Sarmiento fue claro en los dos primeros juegos de la serie al mejor de 5: 88 a 66 y 79 a 62. En su casa, Leo había estado intratable durante toda la temporada, siempre por encima de los 30 puntos, y esta vez no fue la excepción. Metió 37 en el tercer punto de la eliminatoria y llevaba 32 a falta de 2 minutos para que termine el cuarto juego, con Sportivo cómodamente al frente por 92 a 74 y el juego liquidado. Osvaldo Maya, el coach de Sportivo, quiso ser solidario con Matías y darle esos instantes del cierre del pleito a modo de premio.
Matías era de esos tipos constantes que nunca faltaba a un entrenamiento, que siempre tenía palabras de aliento para el equipo aun sin pisar el campo de juego. De hecho, era el capitán...
Segundos más tarde, lo único que se escuchaba en el estadio era el sonido de una ambulancia.
Tendido sobre el suelo, sin reacción alguna, Leonardo dejó mudo a todos. Cayó de golpe, seco.
Matías fue el primero que llegó en su ayuda. Lo tomó fuerte de la cabeza, le gritó, lo zamarreó. Una y otra vez. Ni Matías ni los médicos pudieron evitar la tragedia. Paro cardíaco. La noticia se dio a conocer a las 2 de la mañana. Leo, aquel pibe que aprendió los sabores de la vida a los siete años cuando pisó por primera vez Sportivo Belgrano, encontró la muerte en el lugar y el momento menos esperado. Imposible describir con palabras la sensación de impotencia que recayó sobre el club. En realidad, sobre todo el barrio.
Imposible describir la sensación de muerte en vida de Matías. Ni siquiera había podido reconciliarse con su mejor amigo habiéndolo pensado mil veces. No se sentía culpable. Se sentía vacío. Luego de debatirlo durante dos semanas, los dirigentes de ambos clubes, en honor a Leonardo, decidieron jugar el quinto partido de la final para conocer al campeón de la temporada. No era un partido normal desde lo emocional hasta los instantes finales. Allí, cada uno quería su porción de historia.
Sportivo tenía un doble problema: la salida por faltas de gran parte de su plantel y una desventaja de 4 puntos a falta de 39 segundos. A Maya, el coach, no le quedó otra que meter a Matías por primera vez en el partido. Matías devolvió esperanzas al robar una bola en la primera línea y darle un pase gol a Andrés, el base, que de contragolpe descontó la brecha: 80 a 78, 27 segundos. La aguerrida defensa en bloque de Sportivo llevó a Sarmiento a perder la pelota con sólo 8 segundos por jugar. Tiempo muerto...
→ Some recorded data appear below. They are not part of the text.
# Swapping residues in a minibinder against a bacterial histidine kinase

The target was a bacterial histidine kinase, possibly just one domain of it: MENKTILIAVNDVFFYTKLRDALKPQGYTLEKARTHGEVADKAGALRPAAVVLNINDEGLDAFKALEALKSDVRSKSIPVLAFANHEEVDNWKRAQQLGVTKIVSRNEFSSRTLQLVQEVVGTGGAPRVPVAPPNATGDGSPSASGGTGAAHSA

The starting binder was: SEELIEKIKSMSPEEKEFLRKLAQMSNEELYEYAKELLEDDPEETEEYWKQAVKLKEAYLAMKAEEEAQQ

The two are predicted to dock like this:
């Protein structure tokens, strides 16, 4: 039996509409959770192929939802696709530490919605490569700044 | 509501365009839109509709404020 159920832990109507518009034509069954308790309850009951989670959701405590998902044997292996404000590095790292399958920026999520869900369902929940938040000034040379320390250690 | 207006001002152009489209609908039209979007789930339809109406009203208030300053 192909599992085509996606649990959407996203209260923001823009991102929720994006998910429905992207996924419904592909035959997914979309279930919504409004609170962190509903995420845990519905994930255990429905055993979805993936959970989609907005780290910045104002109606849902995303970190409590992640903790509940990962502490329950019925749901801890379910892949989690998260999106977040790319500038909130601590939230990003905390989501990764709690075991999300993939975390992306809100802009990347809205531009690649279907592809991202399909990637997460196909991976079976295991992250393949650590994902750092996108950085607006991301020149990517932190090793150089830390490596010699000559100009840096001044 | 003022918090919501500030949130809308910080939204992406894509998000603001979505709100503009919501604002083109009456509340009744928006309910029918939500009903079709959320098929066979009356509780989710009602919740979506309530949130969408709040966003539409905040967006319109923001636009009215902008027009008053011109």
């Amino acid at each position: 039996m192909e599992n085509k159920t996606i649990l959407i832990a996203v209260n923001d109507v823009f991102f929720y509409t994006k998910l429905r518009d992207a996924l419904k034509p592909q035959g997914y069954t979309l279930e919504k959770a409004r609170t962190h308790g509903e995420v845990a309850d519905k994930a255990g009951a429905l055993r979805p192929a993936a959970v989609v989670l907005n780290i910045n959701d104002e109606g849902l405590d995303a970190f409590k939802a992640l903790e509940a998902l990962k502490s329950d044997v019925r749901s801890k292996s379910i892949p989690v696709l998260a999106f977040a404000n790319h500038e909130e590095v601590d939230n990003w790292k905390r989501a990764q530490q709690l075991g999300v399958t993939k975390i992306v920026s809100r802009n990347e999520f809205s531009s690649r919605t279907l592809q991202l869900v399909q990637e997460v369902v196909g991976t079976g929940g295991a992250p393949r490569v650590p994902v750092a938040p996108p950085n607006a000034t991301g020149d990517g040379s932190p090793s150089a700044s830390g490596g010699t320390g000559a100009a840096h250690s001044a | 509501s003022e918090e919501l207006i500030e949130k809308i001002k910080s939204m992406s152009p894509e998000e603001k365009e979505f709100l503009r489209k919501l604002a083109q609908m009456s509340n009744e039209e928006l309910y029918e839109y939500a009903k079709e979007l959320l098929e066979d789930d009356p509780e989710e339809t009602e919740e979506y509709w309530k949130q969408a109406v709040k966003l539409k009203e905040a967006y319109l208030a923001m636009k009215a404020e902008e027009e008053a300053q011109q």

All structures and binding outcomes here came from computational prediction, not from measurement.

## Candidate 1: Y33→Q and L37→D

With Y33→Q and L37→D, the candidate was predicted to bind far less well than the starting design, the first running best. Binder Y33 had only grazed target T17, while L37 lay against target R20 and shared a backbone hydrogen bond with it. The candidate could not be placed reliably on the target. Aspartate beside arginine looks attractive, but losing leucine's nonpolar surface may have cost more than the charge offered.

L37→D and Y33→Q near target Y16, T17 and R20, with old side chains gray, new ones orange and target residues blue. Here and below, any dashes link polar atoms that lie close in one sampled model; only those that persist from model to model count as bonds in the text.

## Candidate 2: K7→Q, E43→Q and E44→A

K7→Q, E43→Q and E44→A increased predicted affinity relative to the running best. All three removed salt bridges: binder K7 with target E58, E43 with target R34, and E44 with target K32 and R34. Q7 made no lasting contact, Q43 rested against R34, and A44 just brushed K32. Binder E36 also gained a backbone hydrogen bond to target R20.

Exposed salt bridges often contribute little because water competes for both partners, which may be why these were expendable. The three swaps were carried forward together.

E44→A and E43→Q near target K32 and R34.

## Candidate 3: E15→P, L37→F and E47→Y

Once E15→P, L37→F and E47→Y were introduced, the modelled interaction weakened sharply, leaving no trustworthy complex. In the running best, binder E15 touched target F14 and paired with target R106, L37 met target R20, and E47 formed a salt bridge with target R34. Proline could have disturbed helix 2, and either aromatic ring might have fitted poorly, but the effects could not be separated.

Estaba clara la acción: generarle un aclarado a Andrés, que venía derecho con el aro, para que resuelva con un rompimiento y busque el suplementario. Y así fue. Desde el eje de cancha, rompió la primera línea pero, en cuanto la defensa se cerró, se quedó sin ángulo de tiro. Casi al límite perderla, se desprendió de la bola hacia una de las esquinas, improvisando una situación que jamás había sido parte del plan. En la más absoluta de la soledad, Matías recibió la pelota y, sin pensarlo, tiró al canasto, justo antes de que sonara la bocina final. Fueron sus primeros tres puntos en el partido, sus primeros tres en la serie, sus primeros tres en todo el torneo. Suficientemente importante para darle el triunfo a Sportivo en el más dramático cierre de temporada de la historia de la liga.
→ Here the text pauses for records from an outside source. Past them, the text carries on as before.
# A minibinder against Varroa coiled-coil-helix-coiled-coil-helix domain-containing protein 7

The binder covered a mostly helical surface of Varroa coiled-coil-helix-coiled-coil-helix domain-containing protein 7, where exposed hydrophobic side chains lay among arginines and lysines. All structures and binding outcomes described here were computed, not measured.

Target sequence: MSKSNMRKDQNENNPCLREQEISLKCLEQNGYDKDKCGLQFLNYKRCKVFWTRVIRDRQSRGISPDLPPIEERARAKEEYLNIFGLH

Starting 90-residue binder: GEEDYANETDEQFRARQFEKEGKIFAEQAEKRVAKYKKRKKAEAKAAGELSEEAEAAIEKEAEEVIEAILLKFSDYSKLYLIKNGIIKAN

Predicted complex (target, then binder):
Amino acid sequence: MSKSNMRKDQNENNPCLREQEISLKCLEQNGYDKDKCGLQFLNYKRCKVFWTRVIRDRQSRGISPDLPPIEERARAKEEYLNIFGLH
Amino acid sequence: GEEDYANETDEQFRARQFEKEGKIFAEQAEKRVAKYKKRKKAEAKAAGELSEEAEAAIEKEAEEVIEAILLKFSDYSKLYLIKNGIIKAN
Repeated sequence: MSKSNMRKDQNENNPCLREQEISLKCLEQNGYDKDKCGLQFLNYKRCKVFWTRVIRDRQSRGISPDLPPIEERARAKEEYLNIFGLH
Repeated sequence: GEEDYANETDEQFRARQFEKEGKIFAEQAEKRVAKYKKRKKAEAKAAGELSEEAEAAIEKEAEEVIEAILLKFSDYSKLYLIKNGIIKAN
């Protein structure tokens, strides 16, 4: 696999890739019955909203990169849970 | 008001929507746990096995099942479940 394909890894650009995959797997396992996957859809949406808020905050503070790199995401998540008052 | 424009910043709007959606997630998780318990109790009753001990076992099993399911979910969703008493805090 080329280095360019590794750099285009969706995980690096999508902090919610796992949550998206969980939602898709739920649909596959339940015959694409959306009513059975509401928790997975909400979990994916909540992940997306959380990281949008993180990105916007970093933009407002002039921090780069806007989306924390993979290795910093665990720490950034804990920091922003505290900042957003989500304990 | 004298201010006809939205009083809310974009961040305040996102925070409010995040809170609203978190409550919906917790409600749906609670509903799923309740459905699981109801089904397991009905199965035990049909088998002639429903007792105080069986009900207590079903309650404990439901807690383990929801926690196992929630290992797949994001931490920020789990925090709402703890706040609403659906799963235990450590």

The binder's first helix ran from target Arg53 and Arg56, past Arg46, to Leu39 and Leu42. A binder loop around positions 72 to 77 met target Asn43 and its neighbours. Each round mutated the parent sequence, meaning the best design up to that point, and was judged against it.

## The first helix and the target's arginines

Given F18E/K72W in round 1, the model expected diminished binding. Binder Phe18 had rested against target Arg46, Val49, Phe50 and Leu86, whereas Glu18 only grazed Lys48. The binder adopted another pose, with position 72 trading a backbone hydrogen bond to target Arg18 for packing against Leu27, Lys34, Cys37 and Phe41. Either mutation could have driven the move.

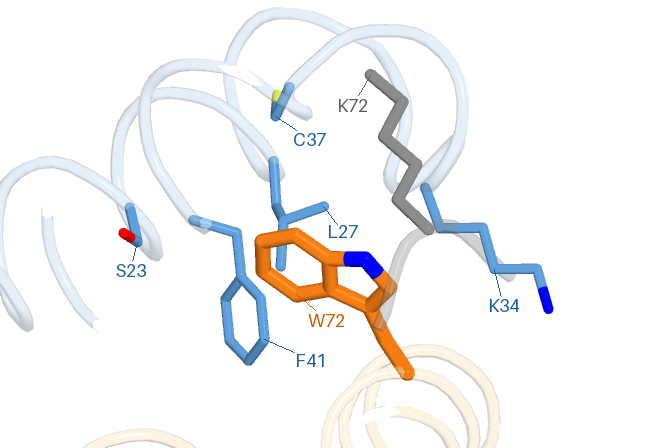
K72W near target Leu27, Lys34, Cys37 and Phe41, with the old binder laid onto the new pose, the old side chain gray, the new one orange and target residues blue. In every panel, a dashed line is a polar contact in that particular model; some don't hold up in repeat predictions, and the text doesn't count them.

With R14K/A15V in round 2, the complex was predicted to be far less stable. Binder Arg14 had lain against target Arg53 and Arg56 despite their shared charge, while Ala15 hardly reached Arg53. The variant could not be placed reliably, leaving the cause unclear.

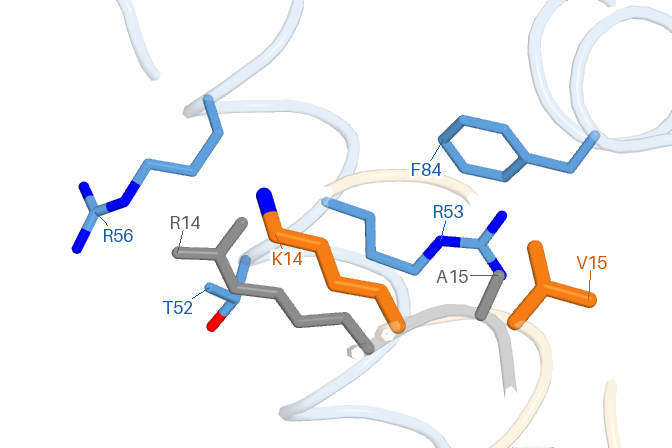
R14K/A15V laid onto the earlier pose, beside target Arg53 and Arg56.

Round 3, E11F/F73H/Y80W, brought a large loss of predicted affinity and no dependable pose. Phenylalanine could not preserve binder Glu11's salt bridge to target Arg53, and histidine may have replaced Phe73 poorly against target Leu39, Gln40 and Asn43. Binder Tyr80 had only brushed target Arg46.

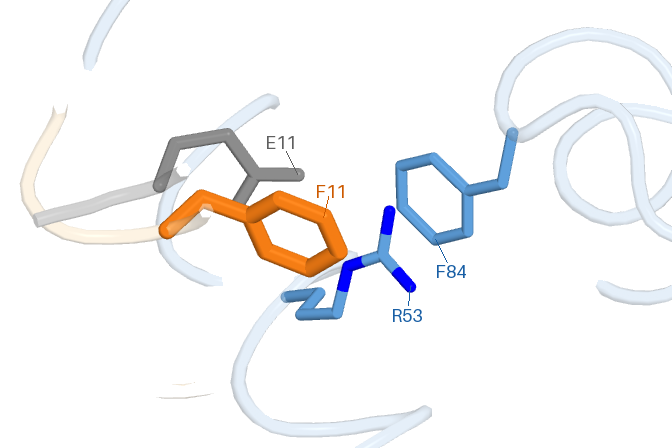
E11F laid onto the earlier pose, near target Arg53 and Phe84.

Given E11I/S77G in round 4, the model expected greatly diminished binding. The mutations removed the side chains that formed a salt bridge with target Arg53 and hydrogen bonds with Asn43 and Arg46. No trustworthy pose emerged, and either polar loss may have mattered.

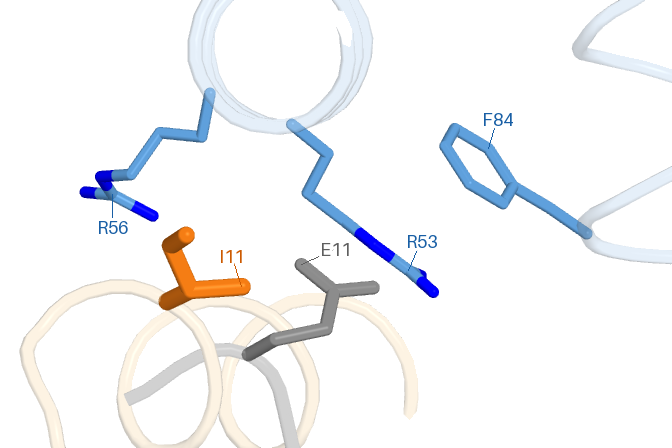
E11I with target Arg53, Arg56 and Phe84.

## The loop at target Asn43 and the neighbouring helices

Desencajados, sus compañeros edificaron una montaña humana sobre él. Sportivo Belgrano había conseguido su primer título, y el desenfreno en el festejo era lógico. Pero Matías tenía otro deseo.
Corrió hacia su padre, y juntos, salieron del club...
Le tiemblan los labios a Matías. No los puede contener. Parado frente a la tumba de Leo, sólo deja caer su camiseta, como si fuese agua entre sus dedos. Con el revés de su mano se seca las lágrimas.
De regreso, siente que el piso se mueve, que su garganta se le quiebra, que le cuesta respirar.